[Records from a dataset]
Start of Block

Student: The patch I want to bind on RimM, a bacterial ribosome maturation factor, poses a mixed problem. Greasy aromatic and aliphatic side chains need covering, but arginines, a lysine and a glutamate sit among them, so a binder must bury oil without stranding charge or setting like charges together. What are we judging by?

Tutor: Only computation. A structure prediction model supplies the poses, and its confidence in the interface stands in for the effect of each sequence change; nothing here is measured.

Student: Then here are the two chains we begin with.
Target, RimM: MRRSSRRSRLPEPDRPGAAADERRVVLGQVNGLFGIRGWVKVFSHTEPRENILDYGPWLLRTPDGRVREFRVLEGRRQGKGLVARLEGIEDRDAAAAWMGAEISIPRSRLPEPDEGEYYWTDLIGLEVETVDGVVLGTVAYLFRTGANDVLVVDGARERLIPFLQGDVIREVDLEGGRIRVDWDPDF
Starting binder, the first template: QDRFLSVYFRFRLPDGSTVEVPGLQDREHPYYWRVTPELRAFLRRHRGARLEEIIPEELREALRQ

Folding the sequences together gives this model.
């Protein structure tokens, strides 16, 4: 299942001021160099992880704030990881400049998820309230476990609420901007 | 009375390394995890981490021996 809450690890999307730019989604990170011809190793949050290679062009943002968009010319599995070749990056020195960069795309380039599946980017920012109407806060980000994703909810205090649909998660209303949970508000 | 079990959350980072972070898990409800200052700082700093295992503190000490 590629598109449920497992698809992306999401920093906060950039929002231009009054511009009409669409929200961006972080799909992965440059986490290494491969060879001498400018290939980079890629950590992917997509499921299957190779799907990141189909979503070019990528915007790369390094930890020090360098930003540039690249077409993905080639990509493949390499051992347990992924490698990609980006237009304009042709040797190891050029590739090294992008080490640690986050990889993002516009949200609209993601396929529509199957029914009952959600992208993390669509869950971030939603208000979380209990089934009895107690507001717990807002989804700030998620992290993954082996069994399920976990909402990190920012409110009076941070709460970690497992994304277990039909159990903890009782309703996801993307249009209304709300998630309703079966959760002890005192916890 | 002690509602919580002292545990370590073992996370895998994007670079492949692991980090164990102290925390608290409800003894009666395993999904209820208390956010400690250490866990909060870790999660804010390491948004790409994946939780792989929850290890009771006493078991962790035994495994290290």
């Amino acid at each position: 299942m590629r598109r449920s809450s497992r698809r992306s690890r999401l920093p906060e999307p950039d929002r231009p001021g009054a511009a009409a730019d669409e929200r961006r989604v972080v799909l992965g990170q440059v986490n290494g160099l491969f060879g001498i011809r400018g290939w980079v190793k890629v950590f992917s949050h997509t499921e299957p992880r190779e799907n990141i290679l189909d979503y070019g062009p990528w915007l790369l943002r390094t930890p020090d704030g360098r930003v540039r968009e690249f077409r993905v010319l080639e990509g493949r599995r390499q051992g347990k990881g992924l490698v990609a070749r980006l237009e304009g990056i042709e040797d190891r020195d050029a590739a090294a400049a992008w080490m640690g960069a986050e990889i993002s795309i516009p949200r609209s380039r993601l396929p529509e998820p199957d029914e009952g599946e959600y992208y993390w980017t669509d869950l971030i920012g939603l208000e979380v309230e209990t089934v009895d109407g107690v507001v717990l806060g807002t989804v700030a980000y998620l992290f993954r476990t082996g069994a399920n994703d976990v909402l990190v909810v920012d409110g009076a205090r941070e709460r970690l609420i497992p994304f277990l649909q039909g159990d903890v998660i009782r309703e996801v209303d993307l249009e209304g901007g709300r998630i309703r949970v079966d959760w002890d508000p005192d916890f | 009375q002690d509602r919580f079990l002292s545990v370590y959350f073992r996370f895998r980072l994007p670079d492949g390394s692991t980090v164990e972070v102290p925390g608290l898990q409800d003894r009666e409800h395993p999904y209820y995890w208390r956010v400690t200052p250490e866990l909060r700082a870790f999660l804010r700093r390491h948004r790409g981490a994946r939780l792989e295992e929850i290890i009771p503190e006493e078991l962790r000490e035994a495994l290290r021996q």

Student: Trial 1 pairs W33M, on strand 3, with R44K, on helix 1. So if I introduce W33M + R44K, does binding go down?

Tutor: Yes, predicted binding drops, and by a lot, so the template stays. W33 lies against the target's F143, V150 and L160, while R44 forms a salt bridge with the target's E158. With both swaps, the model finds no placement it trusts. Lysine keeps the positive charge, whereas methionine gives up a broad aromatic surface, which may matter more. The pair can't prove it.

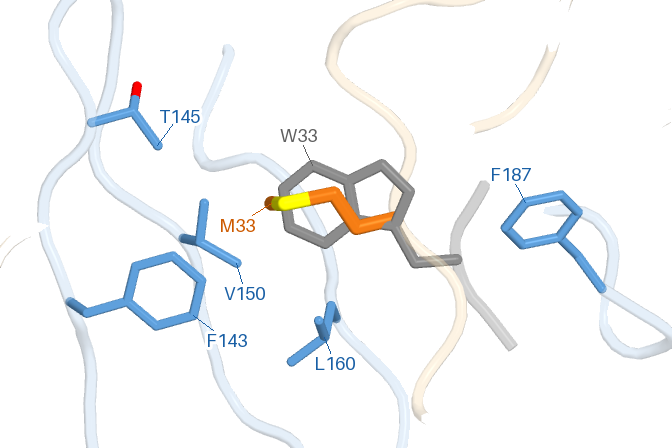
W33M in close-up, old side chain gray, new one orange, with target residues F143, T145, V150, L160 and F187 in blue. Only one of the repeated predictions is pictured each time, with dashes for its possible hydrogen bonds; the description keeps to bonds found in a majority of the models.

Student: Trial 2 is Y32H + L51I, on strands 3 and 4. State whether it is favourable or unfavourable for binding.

End of Block

- **To do**
Find the line containing "Student: Trial 1" in the records above and restate it, and each line after it through the end, word for word, dropping the pictures.

- **The completed task**
Student: Trial 1 pairs W33M, on strand 3, with R44K, on helix 1. So if I introduce W33M + R44K, does binding go down?

Tutor: Yes, predicted binding drops, and by a lot, so the template stays. W33 lies against the target's F143, V150 and L160, while R44 forms a salt bridge with the target's E158. With both swaps, the model finds no placement it trusts. Lysine keeps the positive charge, whereas methionine gives up a broad aromatic surface, which may matter more. The pair can't prove it.

W33M in close-up, old side chain gray, new one orange, with target residues F143, T145, V150, L160 and F187 in blue. Only one of the repeated predictions is pictured each time, with dashes for its possible hydrogen bonds; the description keeps to bonds found in a majority of the models.

Student: Trial 2 is Y32H + L51I, on strands 3 and 4. State whether it is favourable or unfavourable for binding.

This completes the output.